Lionel Sabatté est un balayeur de songes qui récupère ce qui est éphémère. Il est un bon génie qui veut prolonger l’existence de ce qui est abandonné, abîmé ou rejeté, sans pour autant chercher à recycler. Animé par un idéal de renouveau, il aime interroger les traces et attraper le temps qui passe.

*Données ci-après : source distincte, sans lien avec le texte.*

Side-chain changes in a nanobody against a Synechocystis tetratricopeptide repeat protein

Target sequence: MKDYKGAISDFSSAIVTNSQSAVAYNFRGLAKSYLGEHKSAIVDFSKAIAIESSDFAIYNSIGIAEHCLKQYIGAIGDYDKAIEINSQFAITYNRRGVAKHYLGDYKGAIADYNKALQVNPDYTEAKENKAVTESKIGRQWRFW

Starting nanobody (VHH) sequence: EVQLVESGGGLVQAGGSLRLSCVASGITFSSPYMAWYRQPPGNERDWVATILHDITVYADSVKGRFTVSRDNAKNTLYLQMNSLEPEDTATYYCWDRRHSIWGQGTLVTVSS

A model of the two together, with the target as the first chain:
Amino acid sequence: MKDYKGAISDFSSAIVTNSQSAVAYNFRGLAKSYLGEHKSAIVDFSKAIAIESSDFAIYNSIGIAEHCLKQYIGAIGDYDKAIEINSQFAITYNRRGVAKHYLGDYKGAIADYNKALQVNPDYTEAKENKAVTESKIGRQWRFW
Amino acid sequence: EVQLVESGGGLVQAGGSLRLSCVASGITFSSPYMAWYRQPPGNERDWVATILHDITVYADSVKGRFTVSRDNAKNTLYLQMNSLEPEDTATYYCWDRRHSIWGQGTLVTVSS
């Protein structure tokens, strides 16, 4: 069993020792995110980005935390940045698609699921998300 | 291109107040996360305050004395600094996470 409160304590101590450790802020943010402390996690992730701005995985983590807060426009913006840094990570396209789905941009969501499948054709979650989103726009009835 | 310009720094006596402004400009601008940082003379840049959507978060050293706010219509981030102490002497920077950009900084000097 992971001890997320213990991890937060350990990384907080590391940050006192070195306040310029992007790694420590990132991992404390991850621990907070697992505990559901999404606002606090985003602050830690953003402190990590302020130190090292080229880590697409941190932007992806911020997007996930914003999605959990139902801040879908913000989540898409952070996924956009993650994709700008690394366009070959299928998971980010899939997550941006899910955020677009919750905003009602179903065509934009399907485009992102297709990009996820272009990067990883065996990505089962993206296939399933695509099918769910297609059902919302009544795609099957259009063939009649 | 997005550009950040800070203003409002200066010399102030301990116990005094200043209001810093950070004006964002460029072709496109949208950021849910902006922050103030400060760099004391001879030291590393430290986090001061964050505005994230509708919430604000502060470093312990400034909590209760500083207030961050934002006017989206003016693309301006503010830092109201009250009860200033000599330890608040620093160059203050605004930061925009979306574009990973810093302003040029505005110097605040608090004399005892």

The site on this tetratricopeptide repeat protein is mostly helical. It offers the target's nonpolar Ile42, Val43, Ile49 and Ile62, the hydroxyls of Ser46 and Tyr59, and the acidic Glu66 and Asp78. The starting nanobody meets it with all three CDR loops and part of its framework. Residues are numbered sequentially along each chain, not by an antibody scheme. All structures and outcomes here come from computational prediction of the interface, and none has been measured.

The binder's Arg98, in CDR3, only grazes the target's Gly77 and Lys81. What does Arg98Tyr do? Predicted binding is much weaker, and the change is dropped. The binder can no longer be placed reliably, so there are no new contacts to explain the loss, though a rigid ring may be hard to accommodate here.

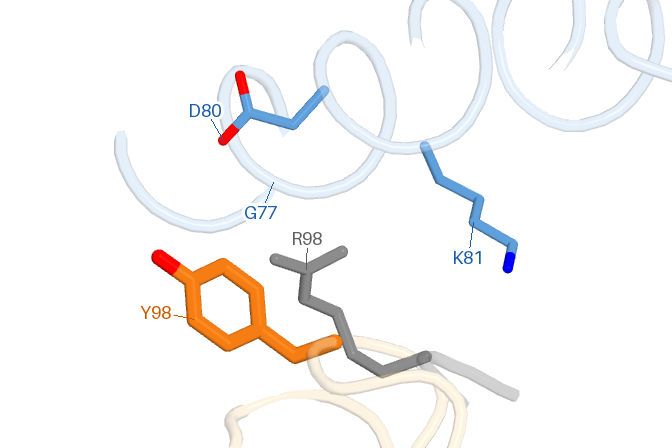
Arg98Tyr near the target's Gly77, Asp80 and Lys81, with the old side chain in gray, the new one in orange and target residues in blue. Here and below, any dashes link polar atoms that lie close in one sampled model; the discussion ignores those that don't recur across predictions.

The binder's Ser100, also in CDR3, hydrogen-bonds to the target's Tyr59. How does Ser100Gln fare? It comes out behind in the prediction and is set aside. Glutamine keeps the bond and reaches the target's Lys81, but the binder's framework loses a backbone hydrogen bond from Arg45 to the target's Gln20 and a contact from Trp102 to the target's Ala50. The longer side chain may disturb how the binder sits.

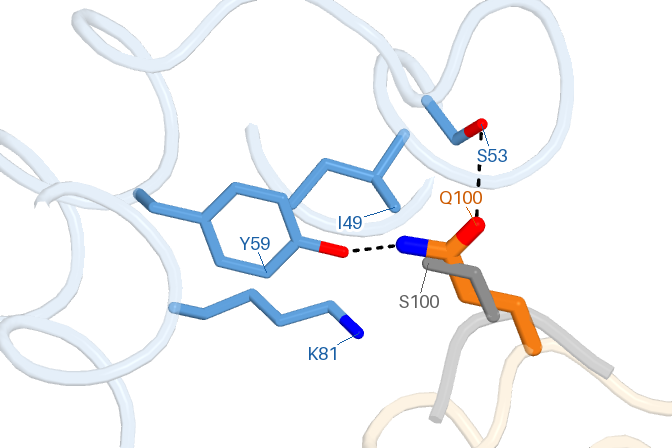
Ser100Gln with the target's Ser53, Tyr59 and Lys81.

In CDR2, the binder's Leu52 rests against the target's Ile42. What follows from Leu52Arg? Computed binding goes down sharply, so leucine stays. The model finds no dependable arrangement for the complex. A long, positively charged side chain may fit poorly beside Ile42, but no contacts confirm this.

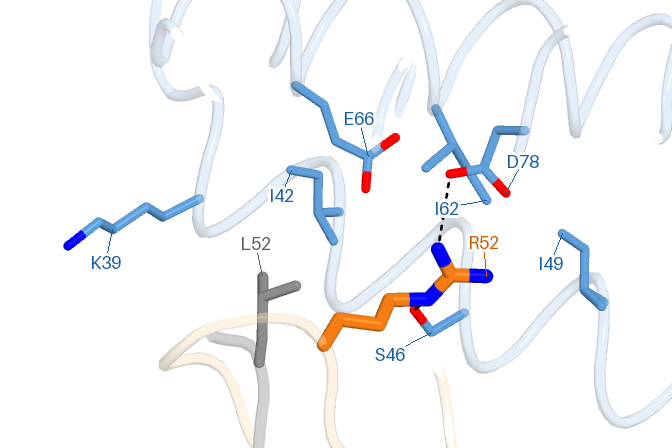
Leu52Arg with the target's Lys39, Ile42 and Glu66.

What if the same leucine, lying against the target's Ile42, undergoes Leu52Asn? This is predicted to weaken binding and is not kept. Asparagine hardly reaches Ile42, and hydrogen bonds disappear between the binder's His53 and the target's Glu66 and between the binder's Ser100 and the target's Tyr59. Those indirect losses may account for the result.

Il fait partie de ces artistes qui inventent des mondes, en décortiquant le nôtre, et donnent un autre sens à nos perceptions. C’est ainsi qu’un jour, il avait remarqué un flocon de poussière qui voletait et qu’il trouvait poétique. Quelques années après, il a sculpté un loup grandeur nature avec des moutons de poussière ramassés dans le métro aux heures de pointe, notamment à la station Châtelet-Les Halles, lieu de passage intense (jusqu’à un million de personnes par jour). Étonnant paradoxe : des moutons sont devenus loup ! Certains y ont vu le symbole du proverbe «l’union fait la force». Dernièrement, il a composé un cygne noir déployant ses ailes, comme pour échapper à une marée de cette couleur. Mais avec ce bricoleur qui associe des matériaux contrastés, rien n’est jamais «noir c’est noir» mais toujours un noir-espoir (voir la malice de ses œuvres sur papier).

Autre métamorphose à partir de pièces de monnaie d’1 cent, qu’il avait commencé à rassembler dès la mise en circulation de l’Euro, en 1999, parce que ce centime est un objet que l’on se passe, «qui circule de mains en mains, patiné par le contact de tous les gens qui l’ont touché». La monnaie étant «un symbole des civilisations qui l’utilisent et de l’échange entre les hommes». Ces petites pièces jaunes sont devenues des écailles sur les poissons «d’argent» récemment créés et suspendus au-dessus du sol qu’ils survolent dans l’Aquarium. Tandis qu’en bas, des animaux chimères, sortes de dinosaures inquiets ou inquiétants, sont dressés sur des souches d’arbres centenaires provenant de la Meuse, déracinés par la tempête de 1999 et témoins de guerres… 

Les sculptures animales de Lionel Sabatté laissent apparaître leur structure métallique et ouvrent la gueule ou le bec pour exprimer un appel ou un chant. Intrigue stimulante. À chacun de les entendre et les écouter à sa façon… 

Bruno Lancelot

• Exposition «Fabrique des profondeurs» de Lionel Sabatté, à l’Aquarium de Paris, jusqu’au 18 mai.